*** PROVIDED DATA

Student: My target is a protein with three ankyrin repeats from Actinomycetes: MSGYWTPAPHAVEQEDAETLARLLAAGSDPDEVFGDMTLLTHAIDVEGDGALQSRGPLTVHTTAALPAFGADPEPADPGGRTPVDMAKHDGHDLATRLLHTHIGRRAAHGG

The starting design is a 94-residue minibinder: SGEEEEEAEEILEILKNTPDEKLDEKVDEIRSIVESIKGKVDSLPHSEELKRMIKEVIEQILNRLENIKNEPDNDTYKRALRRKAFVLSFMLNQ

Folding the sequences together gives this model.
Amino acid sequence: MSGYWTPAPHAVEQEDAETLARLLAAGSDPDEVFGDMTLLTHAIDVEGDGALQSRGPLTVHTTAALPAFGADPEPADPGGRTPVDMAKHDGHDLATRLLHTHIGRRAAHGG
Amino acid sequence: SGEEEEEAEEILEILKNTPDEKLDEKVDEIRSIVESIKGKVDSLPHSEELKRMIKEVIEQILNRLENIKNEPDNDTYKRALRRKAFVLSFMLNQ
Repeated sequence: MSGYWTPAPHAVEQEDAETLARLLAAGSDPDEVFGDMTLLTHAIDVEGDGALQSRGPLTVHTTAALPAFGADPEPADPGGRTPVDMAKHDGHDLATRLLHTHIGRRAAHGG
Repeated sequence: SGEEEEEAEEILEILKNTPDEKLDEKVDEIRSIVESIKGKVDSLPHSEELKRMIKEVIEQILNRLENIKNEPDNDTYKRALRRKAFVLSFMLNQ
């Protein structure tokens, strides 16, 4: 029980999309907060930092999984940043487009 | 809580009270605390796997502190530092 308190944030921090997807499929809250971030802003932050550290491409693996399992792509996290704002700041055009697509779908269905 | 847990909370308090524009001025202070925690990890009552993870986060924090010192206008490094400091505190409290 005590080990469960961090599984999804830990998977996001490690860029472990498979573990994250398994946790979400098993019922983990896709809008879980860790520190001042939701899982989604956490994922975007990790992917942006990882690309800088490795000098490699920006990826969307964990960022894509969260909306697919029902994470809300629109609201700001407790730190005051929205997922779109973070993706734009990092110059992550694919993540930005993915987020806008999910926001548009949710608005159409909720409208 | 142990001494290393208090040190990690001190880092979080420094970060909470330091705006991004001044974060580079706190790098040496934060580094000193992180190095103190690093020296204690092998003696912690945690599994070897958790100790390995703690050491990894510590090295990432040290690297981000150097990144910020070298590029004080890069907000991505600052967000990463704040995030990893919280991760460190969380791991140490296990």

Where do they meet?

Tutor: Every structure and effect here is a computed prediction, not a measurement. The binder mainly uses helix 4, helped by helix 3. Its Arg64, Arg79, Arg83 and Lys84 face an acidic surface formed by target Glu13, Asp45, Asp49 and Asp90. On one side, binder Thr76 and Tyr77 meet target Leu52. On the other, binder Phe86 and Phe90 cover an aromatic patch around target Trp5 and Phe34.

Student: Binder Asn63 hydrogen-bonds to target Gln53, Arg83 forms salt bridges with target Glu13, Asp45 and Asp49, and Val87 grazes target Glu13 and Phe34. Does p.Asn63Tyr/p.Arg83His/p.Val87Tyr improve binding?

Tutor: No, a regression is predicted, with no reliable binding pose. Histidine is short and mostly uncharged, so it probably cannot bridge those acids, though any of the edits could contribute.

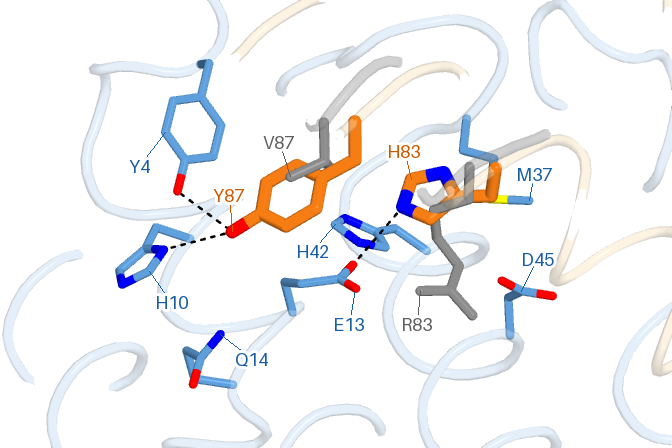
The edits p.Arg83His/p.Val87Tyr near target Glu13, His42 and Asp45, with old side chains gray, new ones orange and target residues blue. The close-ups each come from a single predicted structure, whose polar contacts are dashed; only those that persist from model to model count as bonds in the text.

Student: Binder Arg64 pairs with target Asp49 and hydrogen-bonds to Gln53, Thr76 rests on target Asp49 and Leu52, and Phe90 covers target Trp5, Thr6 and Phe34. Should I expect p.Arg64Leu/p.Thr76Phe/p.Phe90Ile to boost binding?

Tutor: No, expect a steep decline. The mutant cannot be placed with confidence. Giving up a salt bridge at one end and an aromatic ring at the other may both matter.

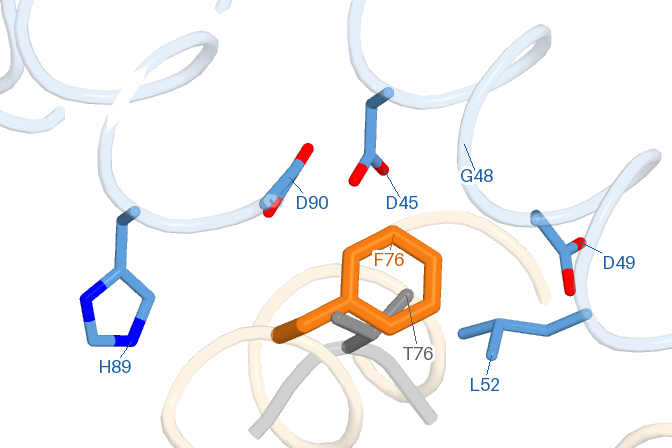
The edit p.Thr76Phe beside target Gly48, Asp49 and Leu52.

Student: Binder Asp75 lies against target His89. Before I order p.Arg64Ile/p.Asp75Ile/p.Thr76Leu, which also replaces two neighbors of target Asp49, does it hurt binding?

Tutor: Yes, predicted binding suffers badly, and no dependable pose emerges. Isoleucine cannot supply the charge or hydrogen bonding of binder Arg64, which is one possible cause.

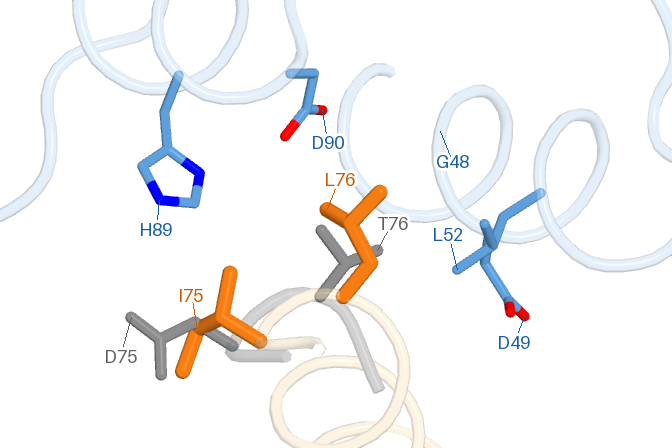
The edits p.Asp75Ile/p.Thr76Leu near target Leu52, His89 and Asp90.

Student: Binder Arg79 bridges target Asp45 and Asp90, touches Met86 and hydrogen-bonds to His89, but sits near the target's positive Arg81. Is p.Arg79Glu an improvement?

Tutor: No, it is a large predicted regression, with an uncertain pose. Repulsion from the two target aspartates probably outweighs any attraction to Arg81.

******

EXERCISE DETAILS => Except for the pictures, set down all of the records exactly.

ANSWER BELOW =>
Student: My target is a protein with three ankyrin repeats from Actinomycetes: MSGYWTPAPHAVEQEDAETLARLLAAGSDPDEVFGDMTLLTHAIDVEGDGALQSRGPLTVHTTAALPAFGADPEPADPGGRTPVDMAKHDGHDLATRLLHTHIGRRAAHGG

The starting design is a 94-residue minibinder: SGEEEEEAEEILEILKNTPDEKLDEKVDEIRSIVESIKGKVDSLPHSEELKRMIKEVIEQILNRLENIKNEPDNDTYKRALRRKAFVLSFMLNQ

Folding the sequences together gives this model.
Amino acid sequence: MSGYWTPAPHAVEQEDAETLARLLAAGSDPDEVFGDMTLLTHAIDVEGDGALQSRGPLTVHTTAALPAFGADPEPADPGGRTPVDMAKHDGHDLATRLLHTHIGRRAAHGG
Amino acid sequence: SGEEEEEAEEILEILKNTPDEKLDEKVDEIRSIVESIKGKVDSLPHSEELKRMIKEVIEQILNRLENIKNEPDNDTYKRALRRKAFVLSFMLNQ
Repeated sequence: MSGYWTPAPHAVEQEDAETLARLLAAGSDPDEVFGDMTLLTHAIDVEGDGALQSRGPLTVHTTAALPAFGADPEPADPGGRTPVDMAKHDGHDLATRLLHTHIGRRAAHGG
Repeated sequence: SGEEEEEAEEILEILKNTPDEKLDEKVDEIRSIVESIKGKVDSLPHSEELKRMIKEVIEQILNRLENIKNEPDNDTYKRALRRKAFVLSFMLNQ
């Protein structure tokens, strides 16, 4: 029980999309907060930092999984940043487009 | 809580009270605390796997502190530092 308190944030921090997807499929809250971030802003932050550290491409693996399992792509996290704002700041055009697509779908269905 | 847990909370308090524009001025202070925690990890009552993870986060924090010192206008490094400091505190409290 005590080990469960961090599984999804830990998977996001490690860029472990498979573990994250398994946790979400098993019922983990896709809008879980860790520190001042939701899982989604956490994922975007990790992917942006990882690309800088490795000098490699920006990826969307964990960022894509969260909306697919029902994470809300629109609201700001407790730190005051929205997922779109973070993706734009990092110059992550694919993540930005993915987020806008999910926001548009949710608005159409909720409208 | 142990001494290393208090040190990690001190880092979080420094970060909470330091705006991004001044974060580079706190790098040496934060580094000193992180190095103190690093020296204690092998003696912690945690599994070897958790100790390995703690050491990894510590090295990432040290690297981000150097990144910020070298590029004080890069907000991505600052967000990463704040995030990893919280991760460190969380791991140490296990």

Where do they meet?

Tutor: Every structure and effect here is a computed prediction, not a measurement. The binder mainly uses helix 4, helped by helix 3. Its Arg64, Arg79, Arg83 and Lys84 face an acidic surface formed by target Glu13, Asp45, Asp49 and Asp90. On one side, binder Thr76 and Tyr77 meet target Leu52. On the other, binder Phe86 and Phe90 cover an aromatic patch around target Trp5 and Phe34.

Student: Binder Asn63 hydrogen-bonds to target Gln53, Arg83 forms salt bridges with target Glu13, Asp45 and Asp49, and Val87 grazes target Glu13 and Phe34. Does p.Asn63Tyr/p.Arg83His/p.Val87Tyr improve binding?

Tutor: No, a regression is predicted, with no reliable binding pose. Histidine is short and mostly uncharged, so it probably cannot bridge those acids, though any of the edits could contribute.

The edits p.Arg83His/p.Val87Tyr near target Glu13, His42 and Asp45, with old side chains gray, new ones orange and target residues blue. The close-ups each come from a single predicted structure, whose polar contacts are dashed; only those that persist from model to model count as bonds in the text.

Student: Binder Arg64 pairs with target Asp49 and hydrogen-bonds to Gln53, Thr76 rests on target Asp49 and Leu52, and Phe90 covers target Trp5, Thr6 and Phe34. Should I expect p.Arg64Leu/p.Thr76Phe/p.Phe90Ile to boost binding?

Tutor: No, expect a steep decline. The mutant cannot be placed with confidence. Giving up a salt bridge at one end and an aromatic ring at the other may both matter.

The edit p.Thr76Phe beside target Gly48, Asp49 and Leu52.

Student: Binder Asp75 lies against target His89. Before I order p.Arg64Ile/p.Asp75Ile/p.Thr76Leu, which also replaces two neighbors of target Asp49, does it hurt binding?

Tutor: Yes, predicted binding suffers badly, and no dependable pose emerges. Isoleucine cannot supply the charge or hydrogen bonding of binder Arg64, which is one possible cause.

The edits p.Asp75Ile/p.Thr76Leu near target Leu52, His89 and Asp90.

Student: Binder Arg79 bridges target Asp45 and Asp90, touches Met86 and hydrogen-bonds to His89, but sits near the target's positive Arg81. Is p.Arg79Glu an improvement?

Tutor: No, it is a large predicted regression, with an uncertain pose. Repulsion from the two target aspartates probably outweighs any attraction to Arg81.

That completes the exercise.